Ecclesiastes 11:1 “Cast your bread upon the waters, for you will find it after many days.”
A colleague recently gave me a copy of a letter C.S. Lewis wrote in response to someone admiring his work. “It is always cheering to know one’s bottle with a message in it has found land.” I couldn’t help but think, what an apt description for those who write! We put our words in bottles of books or blogs, and in faith pray our communiqué finds fertile soil. But “bottles” come in as many shapes and sizes as the messages they contain…
Musicians compose their opuses; photographers snatch life glimpses; painters make a blank canvas come alive. Beyond artists, mothers and fathers train children. Teachers impart their expertise; contractors bid jobs; preachers deliver sermons. All hope their message will “land.”
Yet, isn’t each individual life a message in a bottle? We have been cast from our mothers’ wombs, custom-made, to tell a unique story. Yours. Mine. No matter how far the culture trends, our lives cannot be squeezed into a hash tag. We were made for so much more.

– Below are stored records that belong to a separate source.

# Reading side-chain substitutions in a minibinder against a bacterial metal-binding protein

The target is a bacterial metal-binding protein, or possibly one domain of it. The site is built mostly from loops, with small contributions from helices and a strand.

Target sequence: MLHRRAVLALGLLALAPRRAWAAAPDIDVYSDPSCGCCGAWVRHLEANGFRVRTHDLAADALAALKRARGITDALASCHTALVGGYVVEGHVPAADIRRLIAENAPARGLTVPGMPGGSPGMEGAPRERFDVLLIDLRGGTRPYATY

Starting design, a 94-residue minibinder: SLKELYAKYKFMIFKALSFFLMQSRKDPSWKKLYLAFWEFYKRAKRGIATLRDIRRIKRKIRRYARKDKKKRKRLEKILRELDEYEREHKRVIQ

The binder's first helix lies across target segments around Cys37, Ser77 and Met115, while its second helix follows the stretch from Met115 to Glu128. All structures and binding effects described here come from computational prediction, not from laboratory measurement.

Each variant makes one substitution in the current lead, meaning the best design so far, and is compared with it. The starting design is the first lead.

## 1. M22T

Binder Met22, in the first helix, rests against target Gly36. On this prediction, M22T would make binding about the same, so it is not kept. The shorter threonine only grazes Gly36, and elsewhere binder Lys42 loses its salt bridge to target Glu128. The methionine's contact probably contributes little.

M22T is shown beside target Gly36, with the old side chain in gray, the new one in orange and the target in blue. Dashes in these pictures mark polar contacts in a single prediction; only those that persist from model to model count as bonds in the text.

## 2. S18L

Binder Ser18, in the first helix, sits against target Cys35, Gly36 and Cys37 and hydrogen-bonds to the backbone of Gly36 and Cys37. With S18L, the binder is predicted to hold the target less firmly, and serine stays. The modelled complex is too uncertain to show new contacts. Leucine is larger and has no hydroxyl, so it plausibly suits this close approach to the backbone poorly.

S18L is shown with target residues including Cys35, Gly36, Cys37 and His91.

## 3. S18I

What we do with our message matters.
Don’t be deceived into thinking your life is insignificant.
The power of your story—your bottled message—cannot be measured by man’s estimation of meaning. Paul said, “I care very little if I am judged by you or by any human court; indeed, I do not even judge myself” (I Corinthians 4:31). He knew his job was to live up to what he had already attained and keep pressing on, writing his story, taking hold of the purpose for which the Lord had taken hold of him, engaging till his dying breath (Philippians 3:12-16). He exhorts us to do the same.

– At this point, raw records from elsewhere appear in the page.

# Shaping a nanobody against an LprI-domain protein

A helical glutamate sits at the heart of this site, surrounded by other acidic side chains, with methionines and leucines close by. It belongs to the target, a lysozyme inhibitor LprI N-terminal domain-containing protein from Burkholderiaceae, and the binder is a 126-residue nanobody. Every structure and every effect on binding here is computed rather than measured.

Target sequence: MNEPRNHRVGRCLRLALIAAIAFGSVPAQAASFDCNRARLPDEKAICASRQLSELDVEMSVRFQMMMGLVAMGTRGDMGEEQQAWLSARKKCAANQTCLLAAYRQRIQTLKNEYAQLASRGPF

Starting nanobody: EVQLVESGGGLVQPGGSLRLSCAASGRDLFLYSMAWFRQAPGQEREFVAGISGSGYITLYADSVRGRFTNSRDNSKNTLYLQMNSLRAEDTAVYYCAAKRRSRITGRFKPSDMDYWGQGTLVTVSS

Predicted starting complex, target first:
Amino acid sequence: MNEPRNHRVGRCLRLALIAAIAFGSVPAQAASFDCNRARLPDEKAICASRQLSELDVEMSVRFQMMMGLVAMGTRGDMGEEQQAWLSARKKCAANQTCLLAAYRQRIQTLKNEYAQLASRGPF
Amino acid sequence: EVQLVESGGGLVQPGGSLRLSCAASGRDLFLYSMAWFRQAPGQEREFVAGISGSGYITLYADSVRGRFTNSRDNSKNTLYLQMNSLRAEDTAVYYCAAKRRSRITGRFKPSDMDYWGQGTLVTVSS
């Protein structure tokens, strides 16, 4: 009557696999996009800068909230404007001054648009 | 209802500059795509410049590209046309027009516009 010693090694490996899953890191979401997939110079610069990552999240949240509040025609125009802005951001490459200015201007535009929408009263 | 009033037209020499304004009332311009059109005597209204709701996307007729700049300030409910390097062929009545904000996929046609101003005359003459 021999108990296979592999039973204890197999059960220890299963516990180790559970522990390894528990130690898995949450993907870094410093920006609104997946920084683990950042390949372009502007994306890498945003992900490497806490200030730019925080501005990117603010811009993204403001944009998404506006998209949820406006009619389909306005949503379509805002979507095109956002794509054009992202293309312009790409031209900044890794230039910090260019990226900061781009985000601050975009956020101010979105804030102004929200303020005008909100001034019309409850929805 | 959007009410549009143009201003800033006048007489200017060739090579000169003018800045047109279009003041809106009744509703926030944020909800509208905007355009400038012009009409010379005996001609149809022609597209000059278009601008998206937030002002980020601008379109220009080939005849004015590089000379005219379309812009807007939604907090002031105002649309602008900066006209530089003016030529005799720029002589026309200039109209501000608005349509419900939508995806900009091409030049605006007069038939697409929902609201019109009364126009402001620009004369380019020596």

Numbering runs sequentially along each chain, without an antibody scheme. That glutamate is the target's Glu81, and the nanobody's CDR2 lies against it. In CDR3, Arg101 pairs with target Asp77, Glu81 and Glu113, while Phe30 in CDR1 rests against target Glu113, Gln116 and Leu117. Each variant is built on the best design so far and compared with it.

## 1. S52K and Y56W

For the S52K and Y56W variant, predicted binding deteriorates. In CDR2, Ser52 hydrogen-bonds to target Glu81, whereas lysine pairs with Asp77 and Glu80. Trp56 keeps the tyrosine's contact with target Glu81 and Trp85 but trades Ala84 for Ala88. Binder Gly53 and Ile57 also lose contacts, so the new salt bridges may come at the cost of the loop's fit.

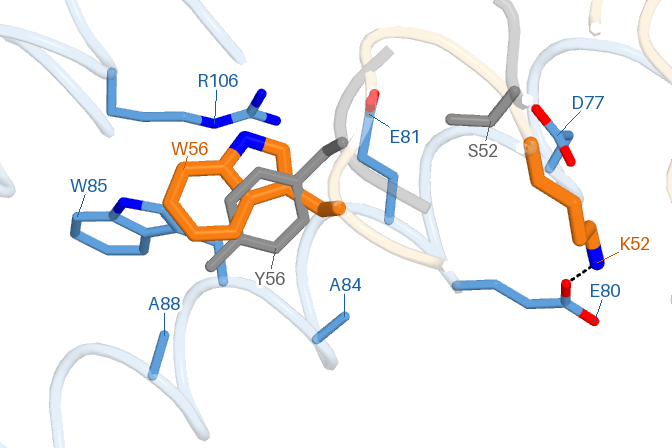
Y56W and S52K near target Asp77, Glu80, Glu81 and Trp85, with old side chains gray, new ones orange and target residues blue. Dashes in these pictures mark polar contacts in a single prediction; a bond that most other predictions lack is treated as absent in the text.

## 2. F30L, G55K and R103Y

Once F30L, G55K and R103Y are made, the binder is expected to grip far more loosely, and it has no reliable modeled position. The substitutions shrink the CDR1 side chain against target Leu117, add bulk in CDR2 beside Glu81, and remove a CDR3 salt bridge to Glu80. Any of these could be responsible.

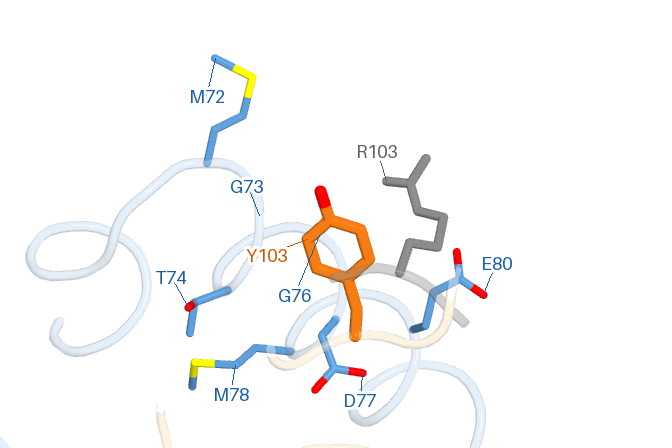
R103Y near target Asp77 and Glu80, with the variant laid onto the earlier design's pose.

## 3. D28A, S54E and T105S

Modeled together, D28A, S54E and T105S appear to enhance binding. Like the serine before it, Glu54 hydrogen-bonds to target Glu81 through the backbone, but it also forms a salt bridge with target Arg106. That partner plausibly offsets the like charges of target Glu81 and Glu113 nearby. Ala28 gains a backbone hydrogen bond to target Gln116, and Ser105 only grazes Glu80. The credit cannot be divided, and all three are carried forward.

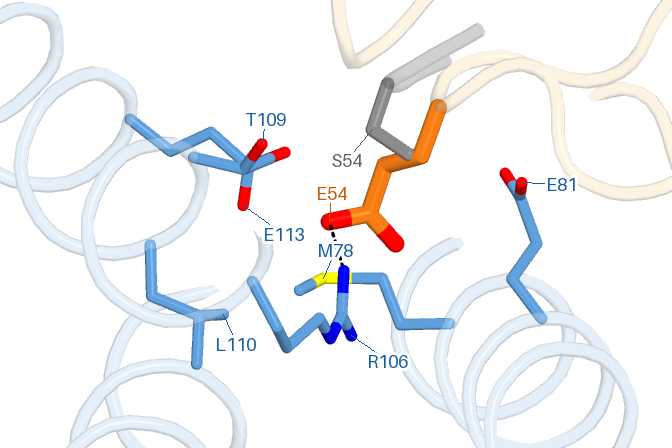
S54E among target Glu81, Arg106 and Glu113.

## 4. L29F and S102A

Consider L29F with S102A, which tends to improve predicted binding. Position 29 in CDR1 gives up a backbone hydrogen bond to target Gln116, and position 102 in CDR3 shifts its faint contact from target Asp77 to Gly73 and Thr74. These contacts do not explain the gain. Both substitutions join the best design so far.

God has created you with purpose. Max Lucado writes, “The Amazon River out of which a thousand fears flow [is] do we matter? We fear we don’t.” My friend, be assured that you do matter. You matter more to God than you can possibly imagine. Don’t shrink back from letting him form the message he has designed for you to send. Cast it out in faith, and when it returns after many days….
You will find it to be, in Lewis’ words, quite “cheering.”